■case2 高梨ひろしさん(仮名)39歳 無職歴7年
高梨ひろしさんの実家は、建築業を営む中小企業だった。バブル時にはさいたま市内に自社ビルを持つほどで、大学を卒業した高梨さんが後継者として入社した当初は、20万円もするブランドスーツを毎月新調していたという。だが、景気の悪化に伴って業績も急降下。自ら社長となった28歳のとき、ついに倒産に追い込まれてしまった。
「経営を一手に担っていた私にとって、会社が傾いていく心労は耐え難いものでした。10億円もの借金と従業員の生活が、まだ20代の自分の両肩にのしかかっていたのですから。不眠、リストカット、家庭内暴力などで生活は荒み、いつでも死ねるようにカッターを持ち歩いていました」
倒産の後処理が終わると、うつ病で病院へ直行し入院。退院後は、運よく残った実家で7年間に及ぶ引きこもりが始まった。
「当時の記憶はないです。ただ、生きていただけ。唯一、性欲はあったので、手元にあった800万円の貯金でひたすら風俗に通っていましたね。
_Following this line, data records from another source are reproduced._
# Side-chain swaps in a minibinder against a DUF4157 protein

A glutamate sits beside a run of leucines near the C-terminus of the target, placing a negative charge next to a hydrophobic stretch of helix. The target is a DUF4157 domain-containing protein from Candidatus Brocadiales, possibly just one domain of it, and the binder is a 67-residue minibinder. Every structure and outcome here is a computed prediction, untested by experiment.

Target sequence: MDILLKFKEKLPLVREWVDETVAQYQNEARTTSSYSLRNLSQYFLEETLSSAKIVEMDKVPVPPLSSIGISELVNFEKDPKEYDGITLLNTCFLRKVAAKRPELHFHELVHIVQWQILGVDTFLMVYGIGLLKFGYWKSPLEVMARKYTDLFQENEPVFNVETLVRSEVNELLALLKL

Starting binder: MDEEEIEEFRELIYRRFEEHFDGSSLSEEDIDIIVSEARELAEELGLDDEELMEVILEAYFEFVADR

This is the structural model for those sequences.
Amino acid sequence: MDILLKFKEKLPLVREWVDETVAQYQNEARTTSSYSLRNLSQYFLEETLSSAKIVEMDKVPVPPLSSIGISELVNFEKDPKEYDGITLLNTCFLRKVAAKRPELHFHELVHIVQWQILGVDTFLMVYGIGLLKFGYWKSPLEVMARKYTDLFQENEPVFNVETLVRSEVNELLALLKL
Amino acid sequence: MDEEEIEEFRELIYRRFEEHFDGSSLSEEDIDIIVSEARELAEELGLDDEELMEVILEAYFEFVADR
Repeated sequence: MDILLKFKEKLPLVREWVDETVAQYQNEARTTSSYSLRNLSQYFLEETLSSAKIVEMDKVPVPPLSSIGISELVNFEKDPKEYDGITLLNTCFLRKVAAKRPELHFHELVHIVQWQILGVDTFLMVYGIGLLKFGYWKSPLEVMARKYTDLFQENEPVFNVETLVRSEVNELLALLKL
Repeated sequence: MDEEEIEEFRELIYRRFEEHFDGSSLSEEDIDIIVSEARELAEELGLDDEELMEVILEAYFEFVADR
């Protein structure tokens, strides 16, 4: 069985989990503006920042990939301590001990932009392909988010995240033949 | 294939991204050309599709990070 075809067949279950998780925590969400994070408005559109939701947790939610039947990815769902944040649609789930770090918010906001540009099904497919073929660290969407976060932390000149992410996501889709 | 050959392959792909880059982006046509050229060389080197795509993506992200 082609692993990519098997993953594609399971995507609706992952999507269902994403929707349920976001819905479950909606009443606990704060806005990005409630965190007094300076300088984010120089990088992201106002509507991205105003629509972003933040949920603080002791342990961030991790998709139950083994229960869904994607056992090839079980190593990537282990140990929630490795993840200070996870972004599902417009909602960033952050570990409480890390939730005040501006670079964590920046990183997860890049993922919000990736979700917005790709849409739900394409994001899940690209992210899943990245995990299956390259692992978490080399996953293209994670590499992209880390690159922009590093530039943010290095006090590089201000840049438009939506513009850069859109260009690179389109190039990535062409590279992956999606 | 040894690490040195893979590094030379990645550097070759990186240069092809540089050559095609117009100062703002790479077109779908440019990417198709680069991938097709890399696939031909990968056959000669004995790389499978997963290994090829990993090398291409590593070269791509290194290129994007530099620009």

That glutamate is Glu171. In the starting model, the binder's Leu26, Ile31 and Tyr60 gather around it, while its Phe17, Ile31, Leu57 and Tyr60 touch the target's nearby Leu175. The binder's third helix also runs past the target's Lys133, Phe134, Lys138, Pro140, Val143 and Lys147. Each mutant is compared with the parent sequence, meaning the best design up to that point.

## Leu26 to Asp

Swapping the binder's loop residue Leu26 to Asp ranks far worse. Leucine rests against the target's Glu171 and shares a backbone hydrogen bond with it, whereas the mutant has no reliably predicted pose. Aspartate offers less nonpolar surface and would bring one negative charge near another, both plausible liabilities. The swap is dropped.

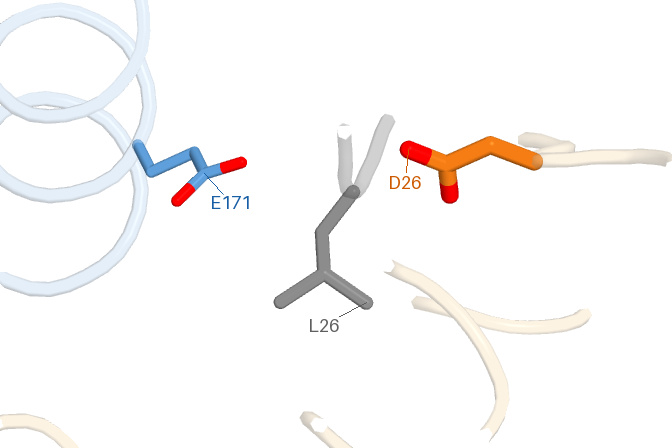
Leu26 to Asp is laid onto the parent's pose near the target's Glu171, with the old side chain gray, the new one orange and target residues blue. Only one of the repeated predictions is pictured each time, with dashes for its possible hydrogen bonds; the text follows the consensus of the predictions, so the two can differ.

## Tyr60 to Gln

今思えば、それを元手に再起できたはずですが、なにせそれまで億単位の借金を背負っていたので、金銭感覚が完全に麻痺していたのだと思います」
残金が残り300万円になったとき、ネットで見つけた車を衝動買いし、貯金もついに底をつく。そこで、2年前にようやく派遣として工場で働き始めたが、今年の1月にうつ病が悪化して退職し、現在に至る。今は、両親の年金で食い追ぎつつ職探し中だ。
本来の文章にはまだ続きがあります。